Abordant plus spécifiquement la question de la langue et de la traduction, Carole Cavallera, traductrice et auteure, a rappelé que toute traduction teste à sa manière le conformisme éditorial. « La traduction doit y résister », dit-elle, « avec les armes comme la lenteur ». Les retraductions sont aussi un indice de bonne santé pour ces deux pays, dont l’appétence pour la culture permet parfois de mettre en lumière des auteurs méconnus, tels que Sapienza Golliarda, de l’autre côté de la frontière. Plus lyrique, Miguel Ángel Cuevas, poète espagnol et traducteur convoque aussitôt le travail sur la langue. Le traducteur doit déconstruire le sens pour le remonter dans une autre langue. Mieux, il doit laisser une place vacante au texte originel dont le fantôme sert au lecteur pour se saisir de la version. Jean-Charles Vegliante, poète et professeur des universités, rappelle que les langues bougent à grande vitesse, qu’elles remuent et communiquent entre elles, aiguillonnées notamment par la publicité, qui utilise toutes les virtualités du mot étranger dans des buts mercantiles, comme le font certaines publicités de lingerie fine via le très suggestif « intimissimi ». Or, dans l’économie du globish, déplore le poète, la confusion est de mise, comme la connivence, et la poésie, qui est nuance, devient inaudible.

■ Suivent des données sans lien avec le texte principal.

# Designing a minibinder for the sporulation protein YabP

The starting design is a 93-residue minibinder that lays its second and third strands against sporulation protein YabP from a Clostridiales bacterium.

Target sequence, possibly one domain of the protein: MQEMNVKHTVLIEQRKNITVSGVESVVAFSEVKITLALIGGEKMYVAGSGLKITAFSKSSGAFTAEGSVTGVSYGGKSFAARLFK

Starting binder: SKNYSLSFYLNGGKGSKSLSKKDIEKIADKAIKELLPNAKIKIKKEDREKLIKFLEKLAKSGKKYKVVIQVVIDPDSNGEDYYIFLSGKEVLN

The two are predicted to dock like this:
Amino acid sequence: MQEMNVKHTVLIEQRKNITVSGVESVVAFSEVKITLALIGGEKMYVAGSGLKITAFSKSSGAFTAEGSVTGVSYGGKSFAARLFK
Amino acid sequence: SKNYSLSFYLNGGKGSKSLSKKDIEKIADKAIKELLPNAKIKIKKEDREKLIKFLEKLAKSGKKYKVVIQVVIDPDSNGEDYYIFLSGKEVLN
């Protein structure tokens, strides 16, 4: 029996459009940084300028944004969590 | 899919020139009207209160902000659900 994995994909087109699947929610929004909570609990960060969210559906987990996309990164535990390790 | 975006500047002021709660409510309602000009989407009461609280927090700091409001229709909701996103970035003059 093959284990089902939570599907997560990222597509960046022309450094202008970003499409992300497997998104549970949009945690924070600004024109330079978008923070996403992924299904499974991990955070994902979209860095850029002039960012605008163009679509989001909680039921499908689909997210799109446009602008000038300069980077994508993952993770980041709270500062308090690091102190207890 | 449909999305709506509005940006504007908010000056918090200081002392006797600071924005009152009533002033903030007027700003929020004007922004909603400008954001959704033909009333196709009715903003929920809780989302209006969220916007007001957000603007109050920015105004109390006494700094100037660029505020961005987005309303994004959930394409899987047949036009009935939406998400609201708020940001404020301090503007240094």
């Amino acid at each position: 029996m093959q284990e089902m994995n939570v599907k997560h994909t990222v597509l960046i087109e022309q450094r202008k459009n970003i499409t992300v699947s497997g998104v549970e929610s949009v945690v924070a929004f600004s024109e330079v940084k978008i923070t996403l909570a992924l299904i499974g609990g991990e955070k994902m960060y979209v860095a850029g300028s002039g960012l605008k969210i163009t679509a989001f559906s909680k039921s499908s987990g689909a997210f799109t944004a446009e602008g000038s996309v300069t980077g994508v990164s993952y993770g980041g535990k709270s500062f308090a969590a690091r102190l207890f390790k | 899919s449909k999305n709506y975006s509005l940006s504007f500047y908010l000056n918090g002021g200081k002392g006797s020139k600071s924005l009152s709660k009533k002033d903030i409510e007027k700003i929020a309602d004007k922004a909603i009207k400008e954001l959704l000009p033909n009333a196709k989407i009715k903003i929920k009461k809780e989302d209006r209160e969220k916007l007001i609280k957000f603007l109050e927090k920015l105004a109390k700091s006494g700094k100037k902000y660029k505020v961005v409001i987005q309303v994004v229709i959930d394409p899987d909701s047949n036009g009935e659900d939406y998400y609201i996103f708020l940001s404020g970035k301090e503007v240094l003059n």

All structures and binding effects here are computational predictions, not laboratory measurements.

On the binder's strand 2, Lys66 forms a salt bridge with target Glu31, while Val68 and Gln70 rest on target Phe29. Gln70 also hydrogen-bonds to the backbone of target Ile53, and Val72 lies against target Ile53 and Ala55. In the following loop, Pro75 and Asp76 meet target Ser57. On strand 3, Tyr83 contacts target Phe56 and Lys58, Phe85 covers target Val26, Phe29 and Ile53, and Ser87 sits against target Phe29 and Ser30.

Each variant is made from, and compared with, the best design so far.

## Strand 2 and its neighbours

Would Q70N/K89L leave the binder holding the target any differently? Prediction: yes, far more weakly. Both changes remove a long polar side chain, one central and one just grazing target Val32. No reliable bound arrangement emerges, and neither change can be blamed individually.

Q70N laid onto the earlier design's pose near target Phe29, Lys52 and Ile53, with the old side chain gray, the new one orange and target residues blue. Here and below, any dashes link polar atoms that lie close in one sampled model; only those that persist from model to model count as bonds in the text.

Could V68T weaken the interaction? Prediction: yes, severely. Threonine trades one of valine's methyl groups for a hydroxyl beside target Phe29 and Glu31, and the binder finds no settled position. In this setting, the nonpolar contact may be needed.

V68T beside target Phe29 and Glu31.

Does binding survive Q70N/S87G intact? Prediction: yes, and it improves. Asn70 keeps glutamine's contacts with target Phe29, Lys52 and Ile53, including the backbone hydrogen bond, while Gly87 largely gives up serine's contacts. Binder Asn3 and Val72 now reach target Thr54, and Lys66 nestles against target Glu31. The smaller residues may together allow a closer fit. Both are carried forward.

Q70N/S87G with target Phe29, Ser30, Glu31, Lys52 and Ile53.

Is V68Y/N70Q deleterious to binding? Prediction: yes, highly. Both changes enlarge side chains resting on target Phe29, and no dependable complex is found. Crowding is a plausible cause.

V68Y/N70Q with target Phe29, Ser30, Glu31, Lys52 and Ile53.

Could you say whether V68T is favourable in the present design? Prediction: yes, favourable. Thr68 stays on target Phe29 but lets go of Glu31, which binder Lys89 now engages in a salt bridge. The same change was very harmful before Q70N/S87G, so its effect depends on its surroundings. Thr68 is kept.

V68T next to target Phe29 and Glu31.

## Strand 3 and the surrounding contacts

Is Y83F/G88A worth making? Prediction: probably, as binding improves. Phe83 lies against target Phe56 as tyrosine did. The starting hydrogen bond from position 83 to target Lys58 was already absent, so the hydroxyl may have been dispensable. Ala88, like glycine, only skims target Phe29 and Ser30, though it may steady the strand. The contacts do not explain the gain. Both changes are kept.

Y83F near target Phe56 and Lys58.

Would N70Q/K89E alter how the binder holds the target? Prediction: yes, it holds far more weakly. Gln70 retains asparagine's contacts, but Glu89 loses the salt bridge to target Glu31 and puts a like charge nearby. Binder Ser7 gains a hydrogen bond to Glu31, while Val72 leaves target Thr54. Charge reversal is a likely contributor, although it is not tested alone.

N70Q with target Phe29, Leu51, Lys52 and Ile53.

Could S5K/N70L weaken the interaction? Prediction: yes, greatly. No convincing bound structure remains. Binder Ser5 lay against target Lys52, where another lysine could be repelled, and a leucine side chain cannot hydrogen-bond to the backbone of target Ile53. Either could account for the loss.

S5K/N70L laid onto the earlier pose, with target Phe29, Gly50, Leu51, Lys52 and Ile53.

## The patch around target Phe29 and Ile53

Les passeurs hier et aujourd’hui
Si les traducteurs sont des passeurs, que dire des autres ? Fabio Gambaro, directeur de l’Institut culturel italien, en a profité pour décrire les conditions de cette transmission au quotidien. Le succès du festival « Italissimo », soutenu par l’Institut, est un bon exemple. Cette initiative utilise à bon escient le formidable capital de sympathie dont jouissent les Italiens à Paris afin de dépasser les stéréotypes. Tel est bien le rôle de passeur : savoir utiliser les clichés pour « transmettre et contaminer ». En d’autres mots, il s’agit de mettre le public en position de les comprendre pour mieux lui faire découvrir ce qui n’existe pas. C’est l’offre qui organise la demande. Pour cet ancien journaliste, l’Institut ne doit pas être le cercles des expatriés. La construction du public va de pair avec une programmation qui fait une large place au public du pays-hôte et aux questions qui intéressent ses citoyens. C’est pourquoi il entend privilégier l’essai. Pour Jean-Claude Zancarini, animateur de la revue « Le laboratoire italien », les passeurs ont un lien fort avec l’amitié, comme ce fut le cas de Jacqueline Risset, traductrice de Dante et de Bernard Simeone, directeur de la collection italienne auprèsdes éditions Verdier, tous deux disparus récemment.
Dante et Ciao Italia
Le prix Italiques donné alternativement ou à un francophone ou à un italien, a récompensé cette deux Français , l’italianiste Jean-Louis Poirier pour le très bel essai personnel Ne plus ultra, Dante et le dernier voyage d’Ulysse aux éditions Belles Lettres et Ciao Italia, exposition sur l’immigration italienne présentée récemment au Musée national de l’histoire de l’immigration et ayant attiré plus de 100 000 visiteurs, lesquels ont épuisé le tirage de son catalogue. Ses commissaires, Dominique Païni, Stéphane Mourlane et Isabelle Renard, ont donc aussi été récompensés pour leurs efforts. Mais l’expo ne s’arrêtera pas pour autant. Une exposition itinérante est prévue en janvier prochain, ainsi qu’une déclinaison italienne dans les mois qui suivent.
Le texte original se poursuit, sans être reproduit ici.